• **WHAT YOU NEED TO DO**
Using the listing below, please print exactly the lines from the one with "The target's site" through the one with "L55M beside the target's F138.". Leave out every picture.
* * * * *
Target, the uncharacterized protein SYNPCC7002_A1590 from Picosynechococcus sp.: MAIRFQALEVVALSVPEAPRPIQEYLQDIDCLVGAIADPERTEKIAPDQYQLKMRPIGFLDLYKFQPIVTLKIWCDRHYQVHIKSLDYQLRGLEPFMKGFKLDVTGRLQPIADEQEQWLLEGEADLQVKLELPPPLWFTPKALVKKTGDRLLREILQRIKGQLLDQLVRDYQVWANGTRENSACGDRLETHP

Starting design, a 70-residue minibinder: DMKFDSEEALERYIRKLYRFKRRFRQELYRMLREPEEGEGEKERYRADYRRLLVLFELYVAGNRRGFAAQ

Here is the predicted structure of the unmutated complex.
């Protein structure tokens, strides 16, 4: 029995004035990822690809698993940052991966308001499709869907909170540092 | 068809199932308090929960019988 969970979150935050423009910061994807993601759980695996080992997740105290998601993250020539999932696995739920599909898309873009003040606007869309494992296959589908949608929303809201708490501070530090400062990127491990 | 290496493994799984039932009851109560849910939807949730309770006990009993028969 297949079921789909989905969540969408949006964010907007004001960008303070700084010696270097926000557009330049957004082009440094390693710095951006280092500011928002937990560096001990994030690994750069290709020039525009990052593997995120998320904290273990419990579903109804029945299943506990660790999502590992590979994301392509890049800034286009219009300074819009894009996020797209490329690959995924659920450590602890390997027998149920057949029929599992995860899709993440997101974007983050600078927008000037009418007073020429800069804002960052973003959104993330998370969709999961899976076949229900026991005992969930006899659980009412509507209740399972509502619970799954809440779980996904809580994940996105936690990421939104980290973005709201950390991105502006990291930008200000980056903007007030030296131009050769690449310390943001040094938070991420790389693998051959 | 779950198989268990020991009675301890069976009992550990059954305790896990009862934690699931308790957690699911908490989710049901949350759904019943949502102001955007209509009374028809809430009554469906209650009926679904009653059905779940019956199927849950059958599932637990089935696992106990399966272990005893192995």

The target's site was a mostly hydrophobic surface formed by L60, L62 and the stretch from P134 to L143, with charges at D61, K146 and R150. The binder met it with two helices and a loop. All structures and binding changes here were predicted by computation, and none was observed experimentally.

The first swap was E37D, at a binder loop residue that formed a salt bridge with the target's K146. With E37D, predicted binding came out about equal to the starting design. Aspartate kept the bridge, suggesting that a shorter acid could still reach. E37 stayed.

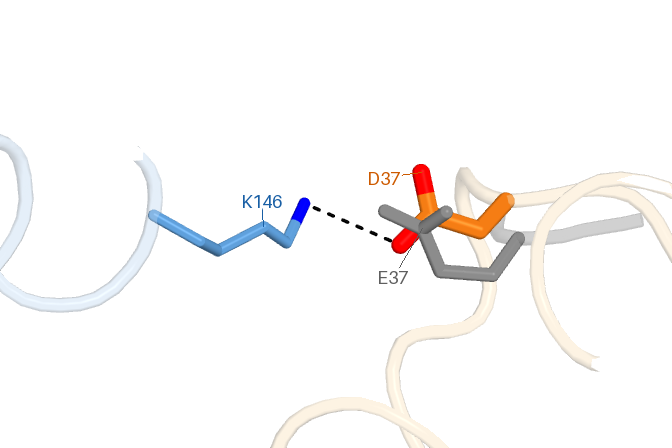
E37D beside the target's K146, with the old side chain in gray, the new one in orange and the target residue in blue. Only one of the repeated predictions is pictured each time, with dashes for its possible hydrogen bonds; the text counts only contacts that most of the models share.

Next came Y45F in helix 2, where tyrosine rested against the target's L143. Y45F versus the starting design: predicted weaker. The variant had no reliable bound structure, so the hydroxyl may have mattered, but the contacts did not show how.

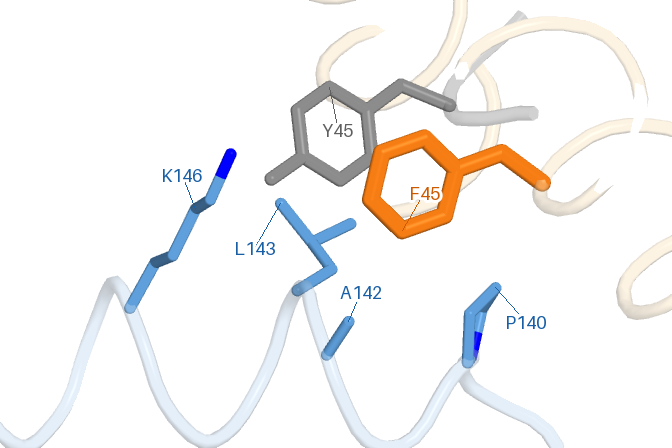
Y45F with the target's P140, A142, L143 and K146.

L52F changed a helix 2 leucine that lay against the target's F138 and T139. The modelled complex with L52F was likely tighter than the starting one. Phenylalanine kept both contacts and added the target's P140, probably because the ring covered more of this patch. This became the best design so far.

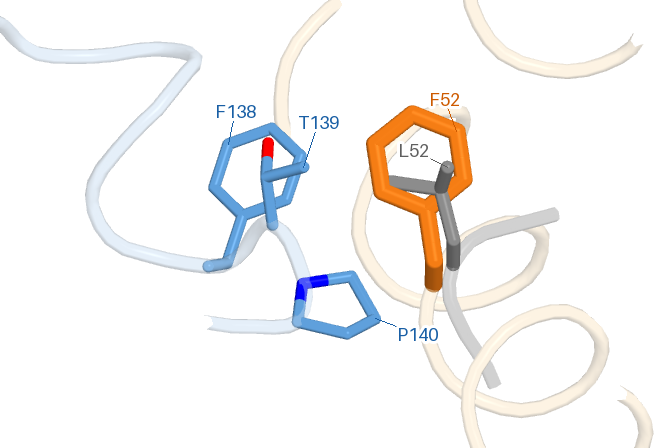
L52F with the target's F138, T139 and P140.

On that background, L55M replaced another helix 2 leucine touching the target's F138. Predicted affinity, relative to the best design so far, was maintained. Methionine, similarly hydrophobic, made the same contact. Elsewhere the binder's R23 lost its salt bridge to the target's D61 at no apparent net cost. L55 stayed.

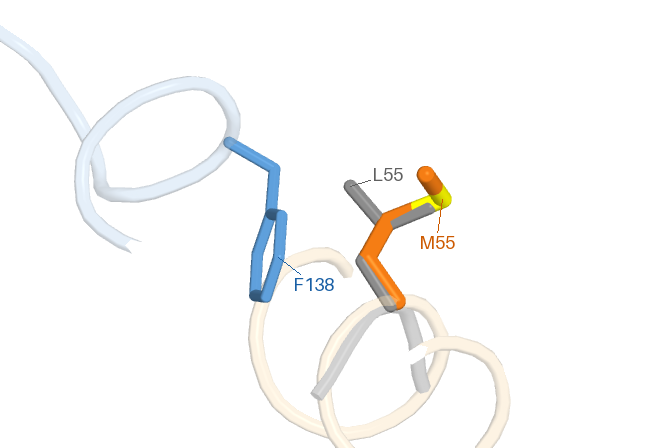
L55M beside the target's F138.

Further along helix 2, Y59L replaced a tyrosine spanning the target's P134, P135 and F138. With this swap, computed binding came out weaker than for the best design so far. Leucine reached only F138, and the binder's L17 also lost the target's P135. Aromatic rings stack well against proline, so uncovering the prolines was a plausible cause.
* * * * *
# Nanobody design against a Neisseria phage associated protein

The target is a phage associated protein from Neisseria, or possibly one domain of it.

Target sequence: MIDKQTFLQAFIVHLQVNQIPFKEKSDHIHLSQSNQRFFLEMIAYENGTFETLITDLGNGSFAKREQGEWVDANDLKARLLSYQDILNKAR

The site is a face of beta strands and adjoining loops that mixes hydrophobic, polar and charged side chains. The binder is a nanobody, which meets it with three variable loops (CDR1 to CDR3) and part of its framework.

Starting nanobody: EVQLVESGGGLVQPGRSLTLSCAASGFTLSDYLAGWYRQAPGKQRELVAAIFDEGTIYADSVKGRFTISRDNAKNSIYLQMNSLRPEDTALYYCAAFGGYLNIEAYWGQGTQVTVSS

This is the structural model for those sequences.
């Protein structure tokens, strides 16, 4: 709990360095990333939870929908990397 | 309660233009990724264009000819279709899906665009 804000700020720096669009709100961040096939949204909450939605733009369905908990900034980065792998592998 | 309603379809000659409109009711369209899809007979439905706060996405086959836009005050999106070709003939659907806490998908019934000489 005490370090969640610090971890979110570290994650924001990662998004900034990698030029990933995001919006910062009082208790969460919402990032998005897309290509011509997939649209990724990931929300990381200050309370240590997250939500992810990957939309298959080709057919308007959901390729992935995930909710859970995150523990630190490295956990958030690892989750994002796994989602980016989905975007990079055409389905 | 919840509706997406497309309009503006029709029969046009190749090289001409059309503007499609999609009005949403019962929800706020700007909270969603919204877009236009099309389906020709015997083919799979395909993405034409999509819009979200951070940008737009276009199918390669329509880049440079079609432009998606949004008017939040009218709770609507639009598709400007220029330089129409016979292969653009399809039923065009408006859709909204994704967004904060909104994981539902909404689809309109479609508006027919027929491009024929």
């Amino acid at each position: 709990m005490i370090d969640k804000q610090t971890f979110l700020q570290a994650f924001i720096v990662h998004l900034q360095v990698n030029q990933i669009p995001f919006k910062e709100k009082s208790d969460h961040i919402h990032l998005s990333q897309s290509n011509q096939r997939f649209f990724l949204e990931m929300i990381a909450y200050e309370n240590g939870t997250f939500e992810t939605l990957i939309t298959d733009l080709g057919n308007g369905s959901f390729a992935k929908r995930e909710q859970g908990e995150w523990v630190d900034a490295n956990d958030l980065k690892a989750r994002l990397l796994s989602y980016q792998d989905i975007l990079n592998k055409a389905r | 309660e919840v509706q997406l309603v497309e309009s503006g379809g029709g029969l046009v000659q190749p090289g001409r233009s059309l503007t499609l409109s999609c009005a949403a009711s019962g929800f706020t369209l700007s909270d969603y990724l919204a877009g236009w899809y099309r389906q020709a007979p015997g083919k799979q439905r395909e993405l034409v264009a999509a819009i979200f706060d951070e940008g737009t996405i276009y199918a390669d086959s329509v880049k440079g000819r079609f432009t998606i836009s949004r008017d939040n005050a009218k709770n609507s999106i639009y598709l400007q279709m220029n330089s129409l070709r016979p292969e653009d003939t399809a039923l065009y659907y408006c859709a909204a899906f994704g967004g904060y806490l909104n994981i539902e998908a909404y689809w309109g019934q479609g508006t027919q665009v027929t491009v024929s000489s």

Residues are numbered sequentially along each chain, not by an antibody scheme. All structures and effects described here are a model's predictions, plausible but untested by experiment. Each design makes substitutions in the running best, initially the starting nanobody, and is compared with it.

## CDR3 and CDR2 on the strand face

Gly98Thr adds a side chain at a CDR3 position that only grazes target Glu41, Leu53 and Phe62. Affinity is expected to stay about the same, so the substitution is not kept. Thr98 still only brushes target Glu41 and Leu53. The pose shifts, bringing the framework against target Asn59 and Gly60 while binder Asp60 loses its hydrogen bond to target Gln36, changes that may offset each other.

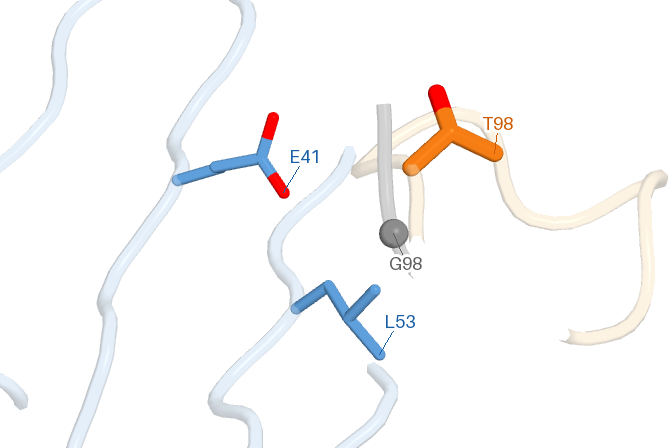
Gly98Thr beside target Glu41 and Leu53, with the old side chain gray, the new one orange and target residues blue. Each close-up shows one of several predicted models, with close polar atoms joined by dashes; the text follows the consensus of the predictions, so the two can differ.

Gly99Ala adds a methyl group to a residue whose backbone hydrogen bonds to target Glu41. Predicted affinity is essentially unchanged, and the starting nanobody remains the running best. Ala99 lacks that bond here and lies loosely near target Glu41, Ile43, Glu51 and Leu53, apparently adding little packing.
* * * * *
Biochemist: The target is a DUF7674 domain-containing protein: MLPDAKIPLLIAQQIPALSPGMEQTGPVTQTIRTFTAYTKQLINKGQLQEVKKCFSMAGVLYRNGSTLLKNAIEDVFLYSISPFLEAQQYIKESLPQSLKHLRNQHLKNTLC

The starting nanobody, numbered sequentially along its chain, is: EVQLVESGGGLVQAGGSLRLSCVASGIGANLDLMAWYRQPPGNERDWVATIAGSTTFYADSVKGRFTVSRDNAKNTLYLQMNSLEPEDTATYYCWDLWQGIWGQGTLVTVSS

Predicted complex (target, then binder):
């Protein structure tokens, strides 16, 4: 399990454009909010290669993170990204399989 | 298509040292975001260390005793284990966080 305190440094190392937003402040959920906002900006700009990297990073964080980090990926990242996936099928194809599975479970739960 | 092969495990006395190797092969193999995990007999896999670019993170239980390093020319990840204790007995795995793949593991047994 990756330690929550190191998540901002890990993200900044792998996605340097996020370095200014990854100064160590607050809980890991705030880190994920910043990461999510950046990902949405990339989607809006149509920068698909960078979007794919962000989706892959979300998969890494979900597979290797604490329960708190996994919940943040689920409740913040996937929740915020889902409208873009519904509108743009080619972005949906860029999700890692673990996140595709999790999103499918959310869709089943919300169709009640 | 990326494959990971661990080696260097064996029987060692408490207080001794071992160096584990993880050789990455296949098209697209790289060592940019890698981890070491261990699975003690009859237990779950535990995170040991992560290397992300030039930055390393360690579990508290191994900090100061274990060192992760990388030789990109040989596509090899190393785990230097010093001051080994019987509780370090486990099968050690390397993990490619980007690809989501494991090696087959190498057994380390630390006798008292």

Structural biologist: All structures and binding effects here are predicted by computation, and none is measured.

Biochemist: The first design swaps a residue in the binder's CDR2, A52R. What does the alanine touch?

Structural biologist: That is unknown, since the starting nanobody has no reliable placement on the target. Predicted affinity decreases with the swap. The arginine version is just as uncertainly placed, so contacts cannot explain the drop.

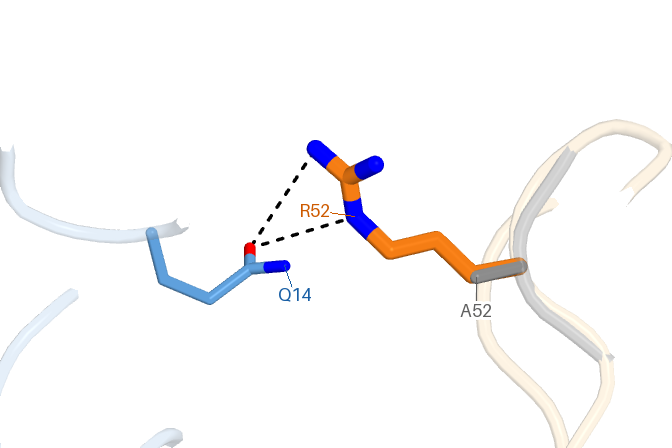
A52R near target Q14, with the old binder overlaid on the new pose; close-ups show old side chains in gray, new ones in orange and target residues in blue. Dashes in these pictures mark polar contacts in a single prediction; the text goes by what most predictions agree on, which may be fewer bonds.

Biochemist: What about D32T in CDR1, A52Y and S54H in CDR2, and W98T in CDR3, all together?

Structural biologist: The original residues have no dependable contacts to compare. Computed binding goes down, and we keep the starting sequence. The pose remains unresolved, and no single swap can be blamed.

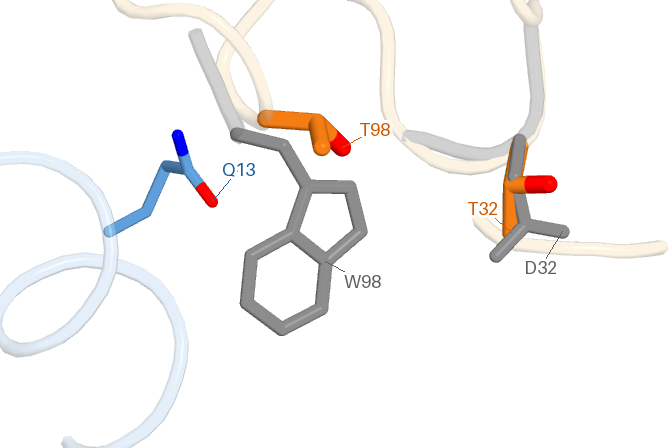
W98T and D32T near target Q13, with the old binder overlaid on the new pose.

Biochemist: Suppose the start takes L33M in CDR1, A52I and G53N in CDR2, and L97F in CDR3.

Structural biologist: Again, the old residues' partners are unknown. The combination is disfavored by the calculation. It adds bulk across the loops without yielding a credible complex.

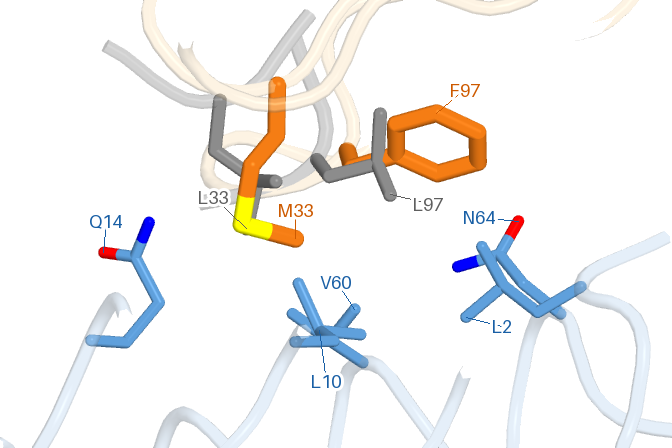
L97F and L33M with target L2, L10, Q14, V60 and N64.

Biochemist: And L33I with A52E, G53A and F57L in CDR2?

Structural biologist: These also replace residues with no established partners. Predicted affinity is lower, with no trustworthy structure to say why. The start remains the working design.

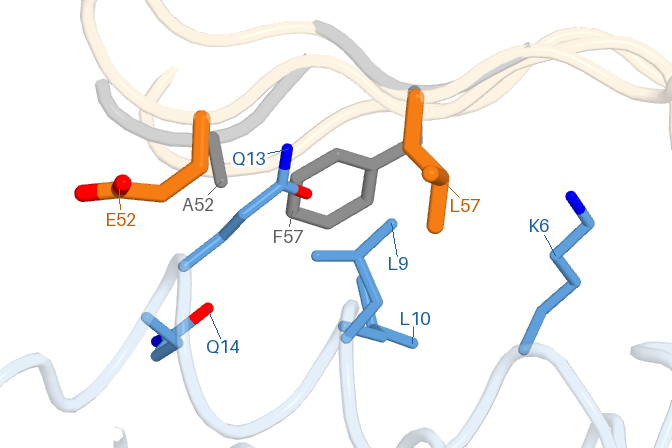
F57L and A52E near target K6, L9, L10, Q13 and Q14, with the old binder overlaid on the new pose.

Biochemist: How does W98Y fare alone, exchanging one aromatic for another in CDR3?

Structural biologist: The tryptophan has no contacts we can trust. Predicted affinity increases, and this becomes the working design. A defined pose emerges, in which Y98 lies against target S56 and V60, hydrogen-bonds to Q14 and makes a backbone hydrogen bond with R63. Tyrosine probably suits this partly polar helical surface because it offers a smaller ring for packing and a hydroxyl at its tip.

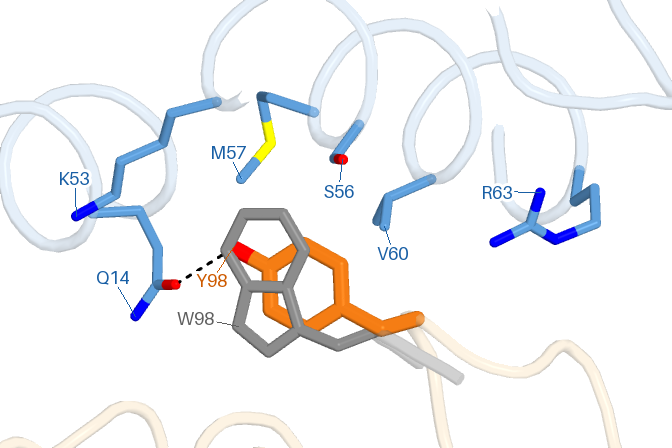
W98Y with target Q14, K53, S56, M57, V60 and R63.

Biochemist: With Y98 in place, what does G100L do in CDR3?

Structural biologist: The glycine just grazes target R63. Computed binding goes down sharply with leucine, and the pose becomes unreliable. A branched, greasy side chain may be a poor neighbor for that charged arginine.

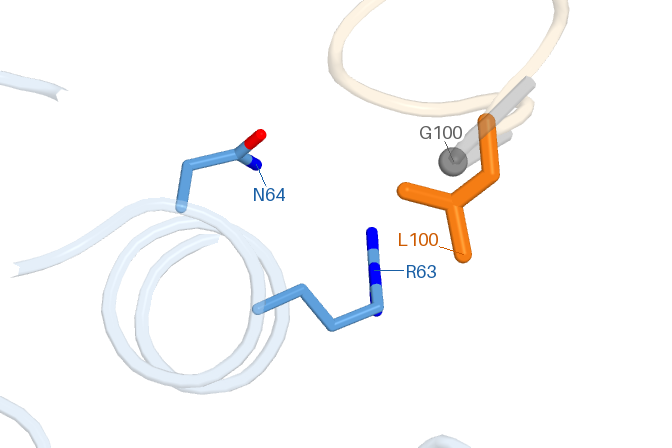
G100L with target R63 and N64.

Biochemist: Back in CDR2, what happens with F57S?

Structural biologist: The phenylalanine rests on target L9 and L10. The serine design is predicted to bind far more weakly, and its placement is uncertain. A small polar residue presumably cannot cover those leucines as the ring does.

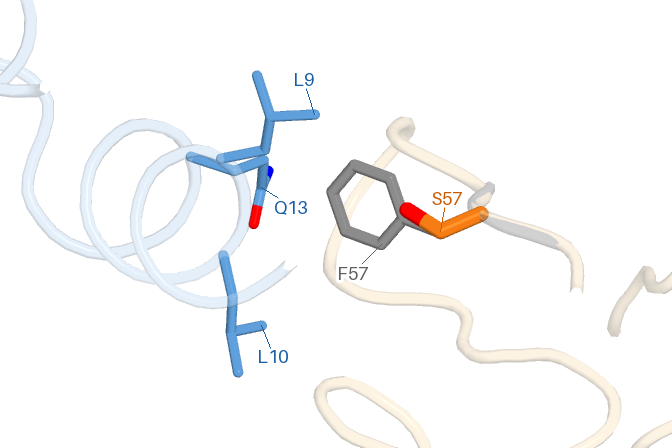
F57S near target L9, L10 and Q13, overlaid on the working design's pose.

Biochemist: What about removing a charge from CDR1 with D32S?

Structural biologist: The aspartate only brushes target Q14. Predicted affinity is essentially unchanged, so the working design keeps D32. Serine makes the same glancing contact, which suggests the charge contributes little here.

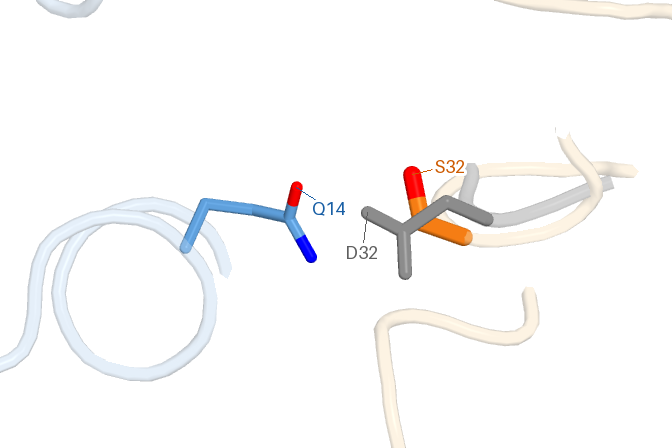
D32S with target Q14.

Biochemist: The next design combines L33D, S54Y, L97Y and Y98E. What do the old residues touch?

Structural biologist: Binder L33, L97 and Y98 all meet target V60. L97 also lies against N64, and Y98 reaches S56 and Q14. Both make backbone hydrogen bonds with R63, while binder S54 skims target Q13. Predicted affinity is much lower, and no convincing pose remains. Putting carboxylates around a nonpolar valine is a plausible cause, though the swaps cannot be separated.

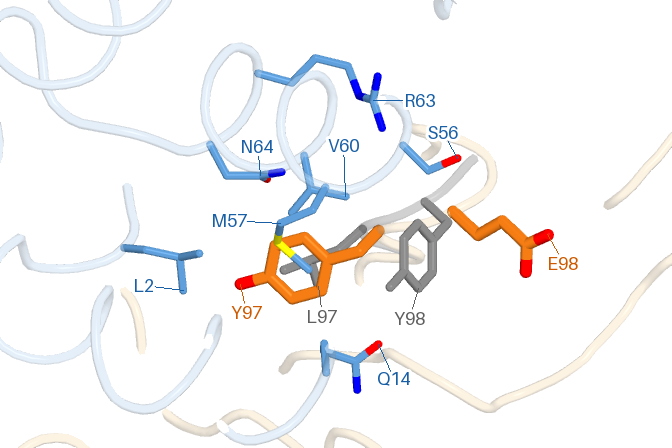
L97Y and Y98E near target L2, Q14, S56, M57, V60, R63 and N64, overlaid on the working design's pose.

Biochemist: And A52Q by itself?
* * * * *
• **ANSWER TO THIS TASK**
The target's site was a mostly hydrophobic surface formed by L60, L62 and the stretch from P134 to L143, with charges at D61, K146 and R150. The binder met it with two helices and a loop. All structures and binding changes here were predicted by computation, and none was observed experimentally.

The first swap was E37D, at a binder loop residue that formed a salt bridge with the target's K146. With E37D, predicted binding came out about equal to the starting design. Aspartate kept the bridge, suggesting that a shorter acid could still reach. E37 stayed.

E37D beside the target's K146, with the old side chain in gray, the new one in orange and the target residue in blue. Only one of the repeated predictions is pictured each time, with dashes for its possible hydrogen bonds; the text counts only contacts that most of the models share.

Next came Y45F in helix 2, where tyrosine rested against the target's L143. Y45F versus the starting design: predicted weaker. The variant had no reliable bound structure, so the hydroxyl may have mattered, but the contacts did not show how.

Y45F with the target's P140, A142, L143 and K146.

L52F changed a helix 2 leucine that lay against the target's F138 and T139. The modelled complex with L52F was likely tighter than the starting one. Phenylalanine kept both contacts and added the target's P140, probably because the ring covered more of this patch. This became the best design so far.

L52F with the target's F138, T139 and P140.

On that background, L55M replaced another helix 2 leucine touching the target's F138. Predicted affinity, relative to the best design so far, was maintained. Methionine, similarly hydrophobic, made the same contact. Elsewhere the binder's R23 lost its salt bridge to the target's D61 at no apparent net cost. L55 stayed.

L55M beside the target's F138.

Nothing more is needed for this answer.